I sighed. “Okay,” I said, giving in. “Andy’s very sweet and cute and a perfect brother. He’s…You know about the fetal alcohol syndrome?”
He nodded.
I twisted my watchband around and around on my wrist. I was thinking, I almost killed my baby brother. But I wasn’t going to give this guy that much of a peek inside me. “So,” I said, “Andy’s learning to drive and he’s got a girlfriend. He’s really grown up while I’ve been away. And my mother…she’s nice. She looks older than I remember her looking. She and my uncle Marcus…He was my father’s brother—”
“The fire marshal.”
“Right. He and my mother have gotten together.”
“How do you feel about that?”
“Good.” I nodded. “Really good. He still has his own place. One of the Operation Bumblebee towers.”
“Ah.” He smiled. You couldn’t think about the houses made from the old towers without smiling.
“Yeah.” I almost smiled myself. “But he stays over our house sometimes. I guess he’s been there a lot this last year.”
“And how do you—”
“Feel about it?” I finished the sentence for him. “I told you. Good. Especially with the reporters around.” I thought again about Andy walking to the school bus that morning, maybe trying to make sense of the reporters and their questions. Struggling to figure out how to answer them. Before I knew what was happening, my eyes filled with tears.
“You love your family very much,” Dr. Jakes said.
I nodded.
He motioned to the box of tissues on the table next to my chair and I took one and pressed it to my eyes. I did not want to cry here. I didn’t want to give this old sloppy fat man the satisfaction of making me cry. But suddenly, that was all I could do. I cried, and he let me. That’s about all I did for the rest of the session. He said that was okay. Good, even. I had a lot of pain inside me, he said, and we’d have plenty of time together to talk it all through.
“Our session’s nearly up,” he said when I’d gone through half the tissues in the box. “But before you leave, I wanted to ask what your plans are for community service. You have three hundred hours, is that correct?”
I let out a long, shivery breath. I needed to pull myself together in case the reporters had tracked me here and were waiting in the veterinarian’s parking lot.
“My mother…she’s a nurse at Douglas Elementary in Sneads Ferry,” I said. “I’m going to help one of the teachers there. I start Monday.”
“Did you arrange this or did your mother?” he asked.
“My mother,” I said.
He looked like he wanted to say something else, but just nodded. “Okay then.” He pushed himself out of the chair with his hands. “We’ll be meeting twice a week,” he said.

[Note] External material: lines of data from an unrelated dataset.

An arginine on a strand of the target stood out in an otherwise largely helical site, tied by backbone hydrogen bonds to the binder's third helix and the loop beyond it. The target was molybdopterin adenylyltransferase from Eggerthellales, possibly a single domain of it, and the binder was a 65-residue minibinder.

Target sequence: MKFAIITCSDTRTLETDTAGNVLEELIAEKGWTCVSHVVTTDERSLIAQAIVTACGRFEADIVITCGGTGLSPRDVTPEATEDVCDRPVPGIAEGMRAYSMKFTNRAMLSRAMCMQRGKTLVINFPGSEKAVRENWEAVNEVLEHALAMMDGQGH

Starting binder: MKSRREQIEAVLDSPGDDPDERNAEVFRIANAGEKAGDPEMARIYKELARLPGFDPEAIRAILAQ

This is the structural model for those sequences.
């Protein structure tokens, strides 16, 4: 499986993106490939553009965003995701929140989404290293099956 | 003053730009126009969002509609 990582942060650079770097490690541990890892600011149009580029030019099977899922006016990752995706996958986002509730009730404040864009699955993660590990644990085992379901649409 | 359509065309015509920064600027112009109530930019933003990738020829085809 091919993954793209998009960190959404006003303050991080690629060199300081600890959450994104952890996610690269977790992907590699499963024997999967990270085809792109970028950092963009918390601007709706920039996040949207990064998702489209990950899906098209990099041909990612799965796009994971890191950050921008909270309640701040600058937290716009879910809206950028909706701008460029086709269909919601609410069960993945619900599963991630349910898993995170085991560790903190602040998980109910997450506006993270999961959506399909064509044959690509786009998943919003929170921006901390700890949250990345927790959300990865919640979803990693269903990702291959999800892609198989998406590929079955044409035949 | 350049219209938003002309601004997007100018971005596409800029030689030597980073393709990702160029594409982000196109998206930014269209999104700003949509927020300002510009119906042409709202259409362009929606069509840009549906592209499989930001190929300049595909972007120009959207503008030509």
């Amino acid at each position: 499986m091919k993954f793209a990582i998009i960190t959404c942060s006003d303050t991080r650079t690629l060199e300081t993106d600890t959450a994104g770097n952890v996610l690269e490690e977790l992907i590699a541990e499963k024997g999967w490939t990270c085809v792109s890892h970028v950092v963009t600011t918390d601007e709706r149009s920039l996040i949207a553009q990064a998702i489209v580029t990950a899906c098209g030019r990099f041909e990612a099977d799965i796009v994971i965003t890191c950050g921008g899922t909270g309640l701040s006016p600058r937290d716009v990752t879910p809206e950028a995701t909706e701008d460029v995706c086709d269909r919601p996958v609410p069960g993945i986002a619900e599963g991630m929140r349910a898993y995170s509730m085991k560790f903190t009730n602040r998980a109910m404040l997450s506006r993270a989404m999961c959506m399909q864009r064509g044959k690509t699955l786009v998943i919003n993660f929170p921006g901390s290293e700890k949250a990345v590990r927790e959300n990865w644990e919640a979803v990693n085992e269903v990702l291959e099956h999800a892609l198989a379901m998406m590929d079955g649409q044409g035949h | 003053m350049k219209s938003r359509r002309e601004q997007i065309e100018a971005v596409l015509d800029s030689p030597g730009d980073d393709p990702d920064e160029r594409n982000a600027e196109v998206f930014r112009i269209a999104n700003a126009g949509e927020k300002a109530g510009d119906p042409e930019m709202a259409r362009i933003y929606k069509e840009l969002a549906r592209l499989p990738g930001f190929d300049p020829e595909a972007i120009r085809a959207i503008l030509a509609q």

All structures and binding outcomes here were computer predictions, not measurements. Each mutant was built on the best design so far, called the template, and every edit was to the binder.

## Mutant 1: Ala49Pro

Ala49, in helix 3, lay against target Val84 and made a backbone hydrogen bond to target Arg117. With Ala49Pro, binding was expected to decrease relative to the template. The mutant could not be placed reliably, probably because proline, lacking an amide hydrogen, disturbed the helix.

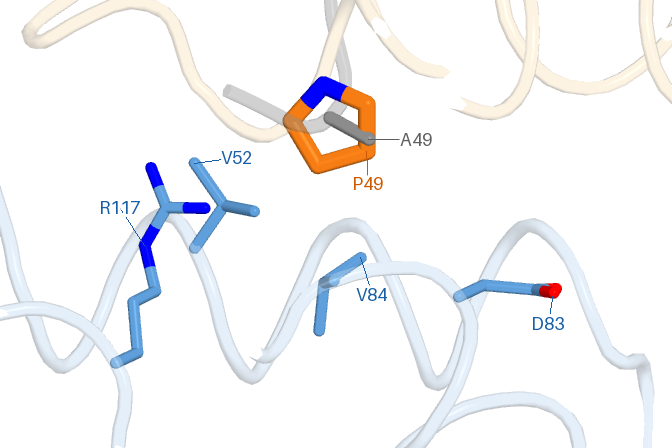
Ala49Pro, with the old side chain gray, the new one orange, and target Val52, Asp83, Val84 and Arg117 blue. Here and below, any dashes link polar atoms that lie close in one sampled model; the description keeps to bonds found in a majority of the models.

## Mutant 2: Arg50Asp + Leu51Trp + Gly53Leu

“Right.” Mom had scheduled appointments for me into infinity. I didn’t want to have to cry my eyes out twice a week, but it wasn’t like I had a choice. I stood up and gave him what felt like a dopey smile as I walked past him to the door.
It would have been going too far to say I liked him, but I could have sworn he didn’t look as fat when I left as he did when I arrived.